- Born: 24 December 1979 (age 46) Rome, Italy
- Occupations: Actor, director
- Years active: 1998–present

= Danny Raco =

Australian actor and director (born 1979)

Danny Raco (born 24 December 1979) is an Italian Australian actor and director, known for his television work on Home and Away and Blue Heelers..

Raco was born in Rome, Italy.

==Career==
He got his start playing Marco Vialli on the teenage soap opera Heartbreak High from 1998 to 1999. In 2001, he joined the cast of a primetime soap opera, Home and Away, playing Alex Poulos.

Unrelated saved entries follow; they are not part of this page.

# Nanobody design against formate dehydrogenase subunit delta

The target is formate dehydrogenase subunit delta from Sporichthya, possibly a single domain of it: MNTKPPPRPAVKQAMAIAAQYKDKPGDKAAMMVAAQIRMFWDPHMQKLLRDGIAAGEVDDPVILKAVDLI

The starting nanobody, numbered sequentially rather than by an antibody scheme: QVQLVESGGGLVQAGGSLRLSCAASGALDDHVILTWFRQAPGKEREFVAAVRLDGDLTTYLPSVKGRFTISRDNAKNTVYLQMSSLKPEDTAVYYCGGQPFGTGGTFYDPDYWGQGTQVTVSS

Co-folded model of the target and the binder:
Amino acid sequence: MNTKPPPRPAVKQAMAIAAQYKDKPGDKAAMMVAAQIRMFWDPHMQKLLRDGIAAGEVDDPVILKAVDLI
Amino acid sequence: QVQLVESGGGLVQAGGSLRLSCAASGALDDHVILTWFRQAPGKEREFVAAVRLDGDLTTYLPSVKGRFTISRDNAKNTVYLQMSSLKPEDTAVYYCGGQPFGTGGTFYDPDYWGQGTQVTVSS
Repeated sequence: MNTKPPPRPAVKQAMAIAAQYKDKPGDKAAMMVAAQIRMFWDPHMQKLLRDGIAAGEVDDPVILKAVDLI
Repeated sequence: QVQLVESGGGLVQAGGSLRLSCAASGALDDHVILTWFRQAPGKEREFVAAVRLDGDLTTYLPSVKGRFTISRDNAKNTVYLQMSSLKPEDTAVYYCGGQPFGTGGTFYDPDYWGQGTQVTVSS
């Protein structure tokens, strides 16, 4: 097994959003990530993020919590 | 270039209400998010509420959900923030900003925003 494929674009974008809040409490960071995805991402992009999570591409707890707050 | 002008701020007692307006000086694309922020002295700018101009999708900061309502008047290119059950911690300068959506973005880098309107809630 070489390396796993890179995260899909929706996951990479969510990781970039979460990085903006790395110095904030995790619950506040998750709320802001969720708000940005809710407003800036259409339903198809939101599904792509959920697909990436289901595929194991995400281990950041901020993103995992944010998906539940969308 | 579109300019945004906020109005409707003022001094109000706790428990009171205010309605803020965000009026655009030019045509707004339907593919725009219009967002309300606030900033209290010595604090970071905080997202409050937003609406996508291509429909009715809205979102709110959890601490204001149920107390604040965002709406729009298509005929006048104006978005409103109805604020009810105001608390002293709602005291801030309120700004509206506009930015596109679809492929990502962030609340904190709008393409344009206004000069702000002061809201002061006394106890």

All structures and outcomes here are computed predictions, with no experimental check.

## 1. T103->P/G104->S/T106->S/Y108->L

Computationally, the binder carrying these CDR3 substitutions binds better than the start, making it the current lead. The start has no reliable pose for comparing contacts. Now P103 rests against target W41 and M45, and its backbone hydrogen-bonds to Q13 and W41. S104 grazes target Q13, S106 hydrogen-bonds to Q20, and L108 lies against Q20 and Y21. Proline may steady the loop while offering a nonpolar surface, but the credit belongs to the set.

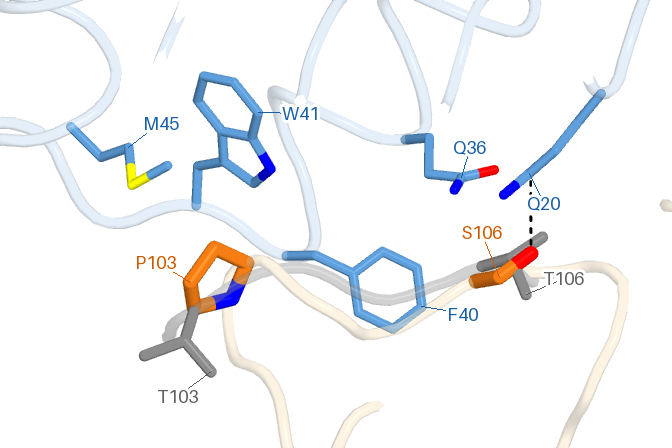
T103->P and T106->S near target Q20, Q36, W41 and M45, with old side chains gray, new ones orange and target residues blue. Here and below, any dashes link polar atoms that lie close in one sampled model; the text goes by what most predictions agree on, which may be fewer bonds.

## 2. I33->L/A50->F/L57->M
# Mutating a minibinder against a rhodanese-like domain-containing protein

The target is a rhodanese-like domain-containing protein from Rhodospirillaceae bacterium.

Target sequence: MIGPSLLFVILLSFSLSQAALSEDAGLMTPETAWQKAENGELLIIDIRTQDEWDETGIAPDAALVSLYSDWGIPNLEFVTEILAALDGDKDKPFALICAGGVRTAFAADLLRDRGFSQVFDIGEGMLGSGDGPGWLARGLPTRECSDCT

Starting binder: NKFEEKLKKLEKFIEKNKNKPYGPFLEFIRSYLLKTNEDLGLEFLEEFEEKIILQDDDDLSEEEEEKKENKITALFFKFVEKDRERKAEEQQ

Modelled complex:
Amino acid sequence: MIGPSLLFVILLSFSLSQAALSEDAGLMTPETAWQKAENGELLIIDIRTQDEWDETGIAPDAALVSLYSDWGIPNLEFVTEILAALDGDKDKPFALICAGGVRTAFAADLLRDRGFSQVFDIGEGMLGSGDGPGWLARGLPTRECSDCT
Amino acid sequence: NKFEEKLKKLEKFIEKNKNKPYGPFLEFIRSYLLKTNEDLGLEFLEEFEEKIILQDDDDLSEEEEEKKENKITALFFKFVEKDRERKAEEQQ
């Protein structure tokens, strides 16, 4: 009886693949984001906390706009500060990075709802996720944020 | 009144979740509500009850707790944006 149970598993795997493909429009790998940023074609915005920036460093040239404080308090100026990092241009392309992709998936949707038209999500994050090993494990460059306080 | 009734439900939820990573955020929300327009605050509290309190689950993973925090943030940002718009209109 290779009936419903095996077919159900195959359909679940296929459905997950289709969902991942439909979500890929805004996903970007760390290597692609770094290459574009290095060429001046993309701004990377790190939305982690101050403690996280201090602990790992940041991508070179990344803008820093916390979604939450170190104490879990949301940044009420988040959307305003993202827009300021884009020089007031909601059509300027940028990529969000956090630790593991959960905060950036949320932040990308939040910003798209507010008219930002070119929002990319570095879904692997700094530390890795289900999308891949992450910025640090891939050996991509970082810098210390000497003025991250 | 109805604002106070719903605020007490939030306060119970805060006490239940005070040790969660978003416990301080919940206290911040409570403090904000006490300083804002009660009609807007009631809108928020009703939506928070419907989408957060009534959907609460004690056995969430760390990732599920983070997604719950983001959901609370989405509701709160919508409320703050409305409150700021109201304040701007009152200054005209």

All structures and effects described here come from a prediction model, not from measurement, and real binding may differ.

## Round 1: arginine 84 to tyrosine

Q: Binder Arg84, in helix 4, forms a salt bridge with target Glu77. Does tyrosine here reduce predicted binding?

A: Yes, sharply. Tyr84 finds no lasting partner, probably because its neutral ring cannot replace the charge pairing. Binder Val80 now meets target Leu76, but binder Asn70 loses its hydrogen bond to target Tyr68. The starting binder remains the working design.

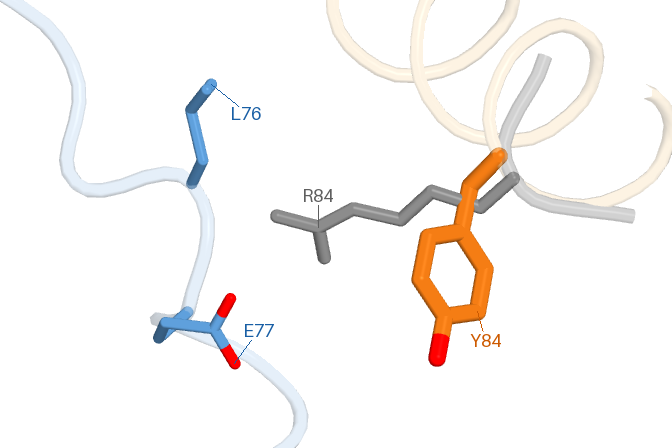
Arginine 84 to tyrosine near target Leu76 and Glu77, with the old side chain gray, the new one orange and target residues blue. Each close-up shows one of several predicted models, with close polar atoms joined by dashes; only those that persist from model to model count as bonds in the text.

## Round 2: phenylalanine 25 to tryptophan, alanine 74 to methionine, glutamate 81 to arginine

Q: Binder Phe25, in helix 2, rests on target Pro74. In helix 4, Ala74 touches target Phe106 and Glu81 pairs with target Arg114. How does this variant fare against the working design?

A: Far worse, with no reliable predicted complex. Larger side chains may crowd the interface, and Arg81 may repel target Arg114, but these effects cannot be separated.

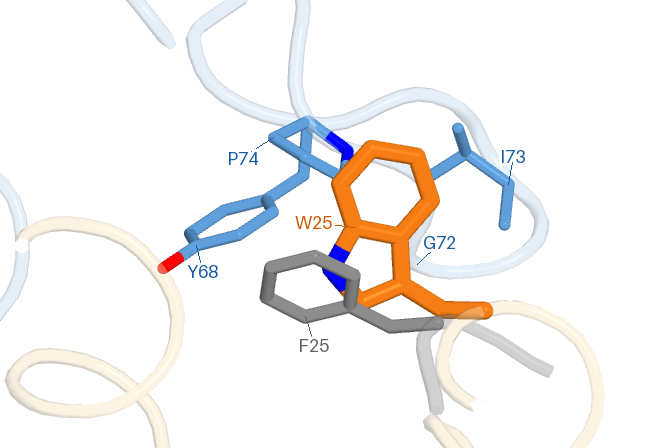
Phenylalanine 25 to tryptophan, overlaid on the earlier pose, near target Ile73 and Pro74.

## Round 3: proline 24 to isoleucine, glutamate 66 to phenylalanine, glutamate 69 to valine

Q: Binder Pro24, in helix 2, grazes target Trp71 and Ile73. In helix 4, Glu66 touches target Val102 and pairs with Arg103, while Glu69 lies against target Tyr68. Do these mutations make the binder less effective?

In 2004, Raco chose to leave Home and Away to pursue the role of Constable Joss Peroni on Blue Heelers. He remained with the show until its end in 2006. He returned to Home and Away in June 2007, and is now a director on the series.

== Filmography ==

Acting
| Year | Title | Role | Notes |
| 1999 | All Saints | Goose Goozens | Season 2, episode 32 |
| 1999 | Heartbreak High | Marco Vialli | Season 7 (22 episodes) |
| 2001–04, 2007 | Home and Away | Alex Poulos | Seasons 14–17 (main cast), Season 20 (recurring) |
| 2003 | Home and Away: Hearts Divided | Direct-to-video special |
| 2004–07 | Blue Heelers | Joss Peroni | Seasons 11–13 (main cast, 68 episodes) |
| 2007 | Almost | Trip Wolf | Feature film |
| 2008 | Crooked Business | Eddie | Feature film |

Directing
| Year | Title | Notes |
|---|---|---|
| 2007–present | Home and Away | Season 20–present (600+ episodes) |
| 2017–19 | Drop Dead Weird | Seasons 1–2 (30 episodes) |

==Personal life==
While on Home and Away, he dated co-stars Tammin Sursok and Ada Nicodemou, who played his sister Leah.